Cane intentó pasar por encima del tronco, pero era demasiado grueso, demasiado incluso para que los mattracks pudieran superarlo. Parecía más el cuello de Godzilla que el tronco de un árbol.
– Es la cutícula exterior de un artrópodo gigante -explicó el doctor Cato-. Los árboles, de hecho, están relacionados con los bichos voladores de la isla.
– ¡Dios mío! -exclamó Thatcher.
– Parece como si un desprendimiento de rocas lo hubiera traído hasta aquí. -Geoffrey señaló hacia un trozo rocoso que faltaba del risco unos metros más arriba-. ¿Esta isla es muy inestable?
– Sí. Ha habido bastante actividad sísmica -dijo Nell.

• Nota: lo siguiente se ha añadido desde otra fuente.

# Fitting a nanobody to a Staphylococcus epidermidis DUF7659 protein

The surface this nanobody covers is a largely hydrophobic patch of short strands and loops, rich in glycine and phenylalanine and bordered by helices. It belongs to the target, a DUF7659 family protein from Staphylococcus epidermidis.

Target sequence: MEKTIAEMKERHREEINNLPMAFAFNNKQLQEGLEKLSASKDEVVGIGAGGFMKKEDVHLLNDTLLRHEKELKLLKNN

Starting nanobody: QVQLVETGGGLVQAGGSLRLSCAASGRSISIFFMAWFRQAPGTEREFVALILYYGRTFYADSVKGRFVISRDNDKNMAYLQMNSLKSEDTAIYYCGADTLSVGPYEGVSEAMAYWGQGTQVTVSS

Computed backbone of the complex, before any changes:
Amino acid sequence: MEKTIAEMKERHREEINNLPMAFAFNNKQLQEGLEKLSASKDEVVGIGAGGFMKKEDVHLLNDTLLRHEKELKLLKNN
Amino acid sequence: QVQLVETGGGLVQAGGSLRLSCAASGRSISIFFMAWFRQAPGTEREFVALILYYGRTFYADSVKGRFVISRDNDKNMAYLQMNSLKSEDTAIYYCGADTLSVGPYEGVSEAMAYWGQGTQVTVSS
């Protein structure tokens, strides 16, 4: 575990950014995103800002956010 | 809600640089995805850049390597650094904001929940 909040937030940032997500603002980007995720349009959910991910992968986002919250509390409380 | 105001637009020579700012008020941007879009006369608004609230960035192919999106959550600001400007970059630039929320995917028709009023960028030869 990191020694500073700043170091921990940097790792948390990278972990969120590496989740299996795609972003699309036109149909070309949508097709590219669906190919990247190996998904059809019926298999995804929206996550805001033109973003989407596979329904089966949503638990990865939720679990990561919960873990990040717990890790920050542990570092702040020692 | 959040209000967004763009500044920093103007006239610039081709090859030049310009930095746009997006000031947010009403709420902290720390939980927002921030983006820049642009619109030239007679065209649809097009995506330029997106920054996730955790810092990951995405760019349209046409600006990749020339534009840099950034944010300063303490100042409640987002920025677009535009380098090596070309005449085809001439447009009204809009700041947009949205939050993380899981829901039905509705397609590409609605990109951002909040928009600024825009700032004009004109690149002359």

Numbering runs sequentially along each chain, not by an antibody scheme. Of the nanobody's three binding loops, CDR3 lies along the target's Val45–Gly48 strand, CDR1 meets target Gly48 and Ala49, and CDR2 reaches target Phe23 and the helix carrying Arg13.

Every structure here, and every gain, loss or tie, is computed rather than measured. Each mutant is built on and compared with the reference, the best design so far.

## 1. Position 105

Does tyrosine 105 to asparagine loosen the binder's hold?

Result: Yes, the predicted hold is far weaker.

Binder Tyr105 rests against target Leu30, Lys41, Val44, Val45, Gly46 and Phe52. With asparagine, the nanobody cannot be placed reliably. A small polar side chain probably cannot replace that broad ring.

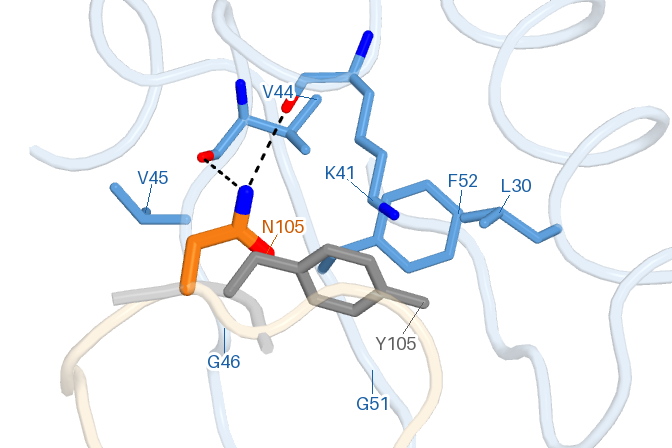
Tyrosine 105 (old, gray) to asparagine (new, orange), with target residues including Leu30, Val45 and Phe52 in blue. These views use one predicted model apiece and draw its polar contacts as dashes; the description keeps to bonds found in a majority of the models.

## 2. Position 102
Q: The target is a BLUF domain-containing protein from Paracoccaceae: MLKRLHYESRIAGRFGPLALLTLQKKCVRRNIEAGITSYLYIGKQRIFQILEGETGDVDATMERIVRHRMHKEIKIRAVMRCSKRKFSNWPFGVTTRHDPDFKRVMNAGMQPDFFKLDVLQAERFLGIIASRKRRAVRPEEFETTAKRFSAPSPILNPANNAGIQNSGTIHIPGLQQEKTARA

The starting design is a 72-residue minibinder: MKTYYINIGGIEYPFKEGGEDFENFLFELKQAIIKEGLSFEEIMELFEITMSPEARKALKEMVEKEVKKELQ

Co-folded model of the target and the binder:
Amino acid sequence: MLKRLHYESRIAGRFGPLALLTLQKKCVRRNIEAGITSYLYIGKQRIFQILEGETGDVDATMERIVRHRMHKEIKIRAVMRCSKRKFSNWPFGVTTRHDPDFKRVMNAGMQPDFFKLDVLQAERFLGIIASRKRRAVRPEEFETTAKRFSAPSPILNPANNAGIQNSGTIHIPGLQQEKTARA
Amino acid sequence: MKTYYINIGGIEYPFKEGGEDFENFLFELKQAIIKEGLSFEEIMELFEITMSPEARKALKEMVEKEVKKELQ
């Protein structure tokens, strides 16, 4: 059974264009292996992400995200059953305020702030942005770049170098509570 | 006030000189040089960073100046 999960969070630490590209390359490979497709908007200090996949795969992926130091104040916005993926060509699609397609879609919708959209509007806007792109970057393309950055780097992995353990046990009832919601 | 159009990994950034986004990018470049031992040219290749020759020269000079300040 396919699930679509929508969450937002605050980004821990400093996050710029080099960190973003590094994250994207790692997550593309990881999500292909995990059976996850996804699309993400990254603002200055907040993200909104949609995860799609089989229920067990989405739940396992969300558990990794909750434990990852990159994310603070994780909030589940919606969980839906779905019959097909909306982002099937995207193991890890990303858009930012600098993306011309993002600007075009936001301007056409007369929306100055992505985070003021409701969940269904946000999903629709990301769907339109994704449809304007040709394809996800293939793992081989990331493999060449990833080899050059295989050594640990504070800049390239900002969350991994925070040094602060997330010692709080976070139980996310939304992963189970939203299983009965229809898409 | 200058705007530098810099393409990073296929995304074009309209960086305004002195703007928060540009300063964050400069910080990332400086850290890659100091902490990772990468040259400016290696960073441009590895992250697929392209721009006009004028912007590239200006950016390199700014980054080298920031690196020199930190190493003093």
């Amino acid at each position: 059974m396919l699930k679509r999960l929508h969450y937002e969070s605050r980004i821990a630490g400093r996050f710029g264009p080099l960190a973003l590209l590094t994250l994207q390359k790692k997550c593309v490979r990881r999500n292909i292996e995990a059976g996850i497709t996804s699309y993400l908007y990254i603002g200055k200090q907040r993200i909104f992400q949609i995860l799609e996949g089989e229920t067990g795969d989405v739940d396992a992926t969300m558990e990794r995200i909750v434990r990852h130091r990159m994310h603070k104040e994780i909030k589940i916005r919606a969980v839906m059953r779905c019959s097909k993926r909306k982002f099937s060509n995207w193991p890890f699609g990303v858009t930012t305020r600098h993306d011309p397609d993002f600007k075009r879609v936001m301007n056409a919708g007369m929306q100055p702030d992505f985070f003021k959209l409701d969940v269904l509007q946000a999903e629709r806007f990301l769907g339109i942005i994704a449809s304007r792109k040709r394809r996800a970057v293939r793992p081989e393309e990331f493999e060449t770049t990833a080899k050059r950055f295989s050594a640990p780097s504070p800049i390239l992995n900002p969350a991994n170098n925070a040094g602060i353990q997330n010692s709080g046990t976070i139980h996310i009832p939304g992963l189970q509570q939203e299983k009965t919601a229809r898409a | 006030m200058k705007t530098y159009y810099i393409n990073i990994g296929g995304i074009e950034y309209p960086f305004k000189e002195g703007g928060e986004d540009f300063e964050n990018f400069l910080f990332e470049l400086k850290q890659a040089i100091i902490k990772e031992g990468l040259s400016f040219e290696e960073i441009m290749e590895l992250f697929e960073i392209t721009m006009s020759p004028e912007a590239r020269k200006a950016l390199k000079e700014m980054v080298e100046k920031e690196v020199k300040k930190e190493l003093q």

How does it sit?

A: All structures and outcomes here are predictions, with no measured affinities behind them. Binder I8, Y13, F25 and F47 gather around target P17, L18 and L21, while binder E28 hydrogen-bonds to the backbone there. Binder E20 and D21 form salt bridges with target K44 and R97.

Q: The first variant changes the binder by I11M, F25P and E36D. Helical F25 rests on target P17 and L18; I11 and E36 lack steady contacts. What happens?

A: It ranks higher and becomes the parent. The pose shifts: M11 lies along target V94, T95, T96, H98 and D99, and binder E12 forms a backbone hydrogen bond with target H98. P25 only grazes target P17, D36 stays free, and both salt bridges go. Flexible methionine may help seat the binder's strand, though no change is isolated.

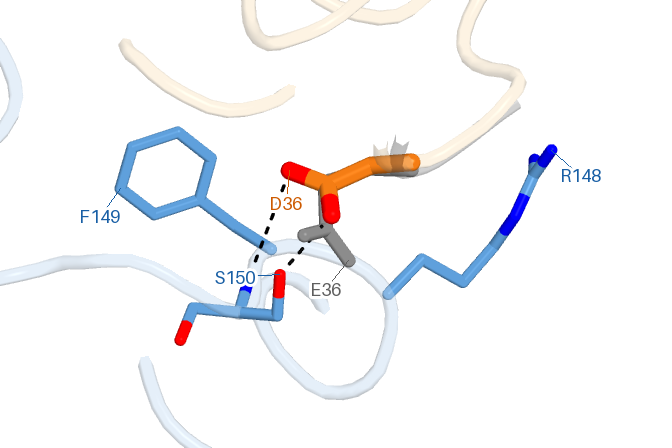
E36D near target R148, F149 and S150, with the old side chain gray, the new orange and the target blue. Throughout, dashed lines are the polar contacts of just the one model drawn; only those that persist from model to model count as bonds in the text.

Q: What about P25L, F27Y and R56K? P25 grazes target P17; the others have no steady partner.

Cane apagó el motor y todos oyeron algo tan incongruente que, al principio, no pudieron identificarlo: eran los ladridos de un perro.
– ¿Qué diablos es eso? -dijo Cane.
Un bull terrier apareció en la cornisa desde el otro lado del risco, ladrando salvajemente. Luego se volvió y desapareció detrás del recodo.
– ¡Copey! -gritó Nell.
– ¡No me lo puedo creer! -dijo Zero mientras afirmaba la mano sobre la cámara.
El bull terrier volvió a salir corriendo desde el recodo del risco, ladrando furiosamente, y luego se alejó hasta perderse de vista.
Nell apretó el hombro de Cane.
– Está tratando de que lo sigamos. ¡Vamos!
Cane intentó pasar una vez más por encima del tronco, pero luego detuvo el vehículo meneando la cabeza.
– No podemos pasar por encima de ese árbol con el Hummer. Y de ninguna manera abandonaremos el vehículo. No con la selva tan cerca de nosotros.
– ¡Alguien nos hizo señales y necesita ayuda, sargento! ¡Si Copey pudo sobrevivir aquí, nosotros también podremos hacerlo!
– Imposible. Yo no pienso salir ahí fuera.
– Zero -dijo Nell-, tú conseguiste sobrevivir. ¿Podríamos correr de prisa, echar un vistazo al otro lado del recodo y luego regresar?
Zero frunció el ceño.
– ¿Tenemos armas?
– Superremojadores -respondió Cane. Se produjo un momento de silencio-. Es verdad. Están llenos de agua salada. Y si abandonan el Hummer tendrán que calzarse botas estériles. Están en esos paquetes. Antes de volver a entrar en el Hummer, quítenselas y arrójenlas bien lejos. -El sargento miró a Nell y meneó la cabeza-. Pero este asunto no me gusta nada. Esa selva está demasiado cerca de nosotros.